SUBANG - Pandemi Covid-19, menyisakan duka bagi semua kalangan masyarakat. Tak hanya membuat ambruk sektor ekonomi dan wisata, penyakit ini juga dampaknya meluas kemana-mana. Termasuk, batalnya penyelenggaraan ibadah haji 2020 akibat penyakit mematikan tersebut.
Kebijakan batalnya ibadah haji ini, membuat sejumlah calon jamaah bersedih. Salah satunya, dirasakan oleh Idah Royani Pratama (36). Bidan Desa Cigugur Kaler, Kecamatan Pusakajaya, Kabupaten Subang, Jabar ini, seharusnya bisa berangkat haji pada tahun ini.
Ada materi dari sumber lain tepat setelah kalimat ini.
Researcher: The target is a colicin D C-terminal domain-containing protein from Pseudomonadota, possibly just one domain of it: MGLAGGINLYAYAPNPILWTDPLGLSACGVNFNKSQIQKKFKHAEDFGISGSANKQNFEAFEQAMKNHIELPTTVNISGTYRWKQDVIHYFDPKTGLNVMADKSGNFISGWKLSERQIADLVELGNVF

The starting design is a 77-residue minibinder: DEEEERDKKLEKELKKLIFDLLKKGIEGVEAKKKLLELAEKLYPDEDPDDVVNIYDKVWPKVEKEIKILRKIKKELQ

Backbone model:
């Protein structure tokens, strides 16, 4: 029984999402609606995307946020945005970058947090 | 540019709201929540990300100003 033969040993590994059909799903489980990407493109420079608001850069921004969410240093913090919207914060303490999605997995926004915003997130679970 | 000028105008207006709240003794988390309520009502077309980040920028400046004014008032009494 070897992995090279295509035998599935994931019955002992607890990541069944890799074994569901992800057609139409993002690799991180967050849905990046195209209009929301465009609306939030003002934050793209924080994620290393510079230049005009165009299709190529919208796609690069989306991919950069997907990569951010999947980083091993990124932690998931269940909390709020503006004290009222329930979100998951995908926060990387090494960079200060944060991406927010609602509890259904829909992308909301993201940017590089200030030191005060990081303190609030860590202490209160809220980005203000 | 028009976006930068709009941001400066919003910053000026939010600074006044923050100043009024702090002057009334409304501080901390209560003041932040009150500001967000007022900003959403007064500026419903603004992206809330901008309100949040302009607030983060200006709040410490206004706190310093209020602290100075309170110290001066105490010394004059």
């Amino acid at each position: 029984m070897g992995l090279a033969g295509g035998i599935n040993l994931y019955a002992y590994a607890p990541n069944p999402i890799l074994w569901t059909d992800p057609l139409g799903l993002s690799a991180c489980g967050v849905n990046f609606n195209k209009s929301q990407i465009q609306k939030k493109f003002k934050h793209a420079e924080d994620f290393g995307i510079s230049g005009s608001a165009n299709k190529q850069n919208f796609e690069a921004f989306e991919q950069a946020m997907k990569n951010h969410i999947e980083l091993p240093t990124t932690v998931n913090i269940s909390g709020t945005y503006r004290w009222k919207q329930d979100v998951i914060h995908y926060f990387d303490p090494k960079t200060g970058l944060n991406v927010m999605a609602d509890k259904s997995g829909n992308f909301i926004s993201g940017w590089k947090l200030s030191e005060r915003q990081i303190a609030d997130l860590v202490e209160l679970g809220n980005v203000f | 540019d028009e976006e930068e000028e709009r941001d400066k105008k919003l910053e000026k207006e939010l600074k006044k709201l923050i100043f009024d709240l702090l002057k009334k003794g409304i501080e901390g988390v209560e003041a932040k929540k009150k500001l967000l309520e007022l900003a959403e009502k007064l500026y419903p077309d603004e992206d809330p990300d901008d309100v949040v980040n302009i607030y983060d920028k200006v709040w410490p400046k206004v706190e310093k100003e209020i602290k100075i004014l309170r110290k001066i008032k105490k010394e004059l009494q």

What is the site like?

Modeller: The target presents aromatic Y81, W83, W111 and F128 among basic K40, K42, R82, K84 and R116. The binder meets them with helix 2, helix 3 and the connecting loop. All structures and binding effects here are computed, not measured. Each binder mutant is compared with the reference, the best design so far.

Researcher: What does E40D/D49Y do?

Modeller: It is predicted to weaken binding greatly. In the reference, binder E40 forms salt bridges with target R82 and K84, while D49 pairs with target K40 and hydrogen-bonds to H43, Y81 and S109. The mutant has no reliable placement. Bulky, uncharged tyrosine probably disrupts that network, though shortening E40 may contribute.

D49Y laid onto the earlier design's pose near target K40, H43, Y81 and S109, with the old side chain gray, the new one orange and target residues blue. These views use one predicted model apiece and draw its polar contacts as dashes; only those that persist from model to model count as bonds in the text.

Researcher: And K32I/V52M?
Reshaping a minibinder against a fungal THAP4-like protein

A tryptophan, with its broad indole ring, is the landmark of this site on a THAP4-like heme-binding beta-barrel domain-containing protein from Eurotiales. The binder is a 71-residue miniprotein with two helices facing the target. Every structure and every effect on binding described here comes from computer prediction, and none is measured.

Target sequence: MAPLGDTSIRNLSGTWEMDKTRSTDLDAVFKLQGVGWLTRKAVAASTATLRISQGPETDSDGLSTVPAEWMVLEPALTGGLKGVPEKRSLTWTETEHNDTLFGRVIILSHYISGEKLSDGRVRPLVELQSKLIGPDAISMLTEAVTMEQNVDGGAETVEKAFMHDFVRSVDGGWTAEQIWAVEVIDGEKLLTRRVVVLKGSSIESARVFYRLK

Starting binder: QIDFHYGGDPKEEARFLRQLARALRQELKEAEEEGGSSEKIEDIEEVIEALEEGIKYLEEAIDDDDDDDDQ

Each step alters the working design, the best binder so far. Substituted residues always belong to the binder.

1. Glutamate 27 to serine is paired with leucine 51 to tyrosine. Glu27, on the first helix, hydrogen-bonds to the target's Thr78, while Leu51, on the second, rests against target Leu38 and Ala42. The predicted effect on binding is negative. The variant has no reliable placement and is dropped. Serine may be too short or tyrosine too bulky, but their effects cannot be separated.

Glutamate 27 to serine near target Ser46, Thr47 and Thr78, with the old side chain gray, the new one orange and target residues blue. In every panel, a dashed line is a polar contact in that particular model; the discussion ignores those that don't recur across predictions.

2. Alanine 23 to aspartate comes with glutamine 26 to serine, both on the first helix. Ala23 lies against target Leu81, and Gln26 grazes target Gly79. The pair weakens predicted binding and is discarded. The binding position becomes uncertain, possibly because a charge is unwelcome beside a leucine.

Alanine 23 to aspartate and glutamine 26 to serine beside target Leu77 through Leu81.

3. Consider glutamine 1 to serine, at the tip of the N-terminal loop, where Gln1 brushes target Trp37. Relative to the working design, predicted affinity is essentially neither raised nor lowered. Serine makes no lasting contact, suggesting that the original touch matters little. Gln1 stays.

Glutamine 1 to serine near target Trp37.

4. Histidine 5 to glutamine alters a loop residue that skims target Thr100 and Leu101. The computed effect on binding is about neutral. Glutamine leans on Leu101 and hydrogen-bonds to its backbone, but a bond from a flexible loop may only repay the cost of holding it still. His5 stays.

"Tetapi, tahun ini penyelenggaraan ibadah hajinya batal," ujarnya yang bekerja di Puskesmas Karanganyar ini, kepada Okezone, Rabu (3/6/2020).
Sebenarnya, bidan desa ini tidak kecewa. Apalagi, dirinya juga harus menjadi garda terdepan, untuk membantu pemerintah dalam mengatasi corona ini. Tetapi, impiannya berhaji yang sudah ditunggunya selama delapan tahun terakhir ini, harus buyar.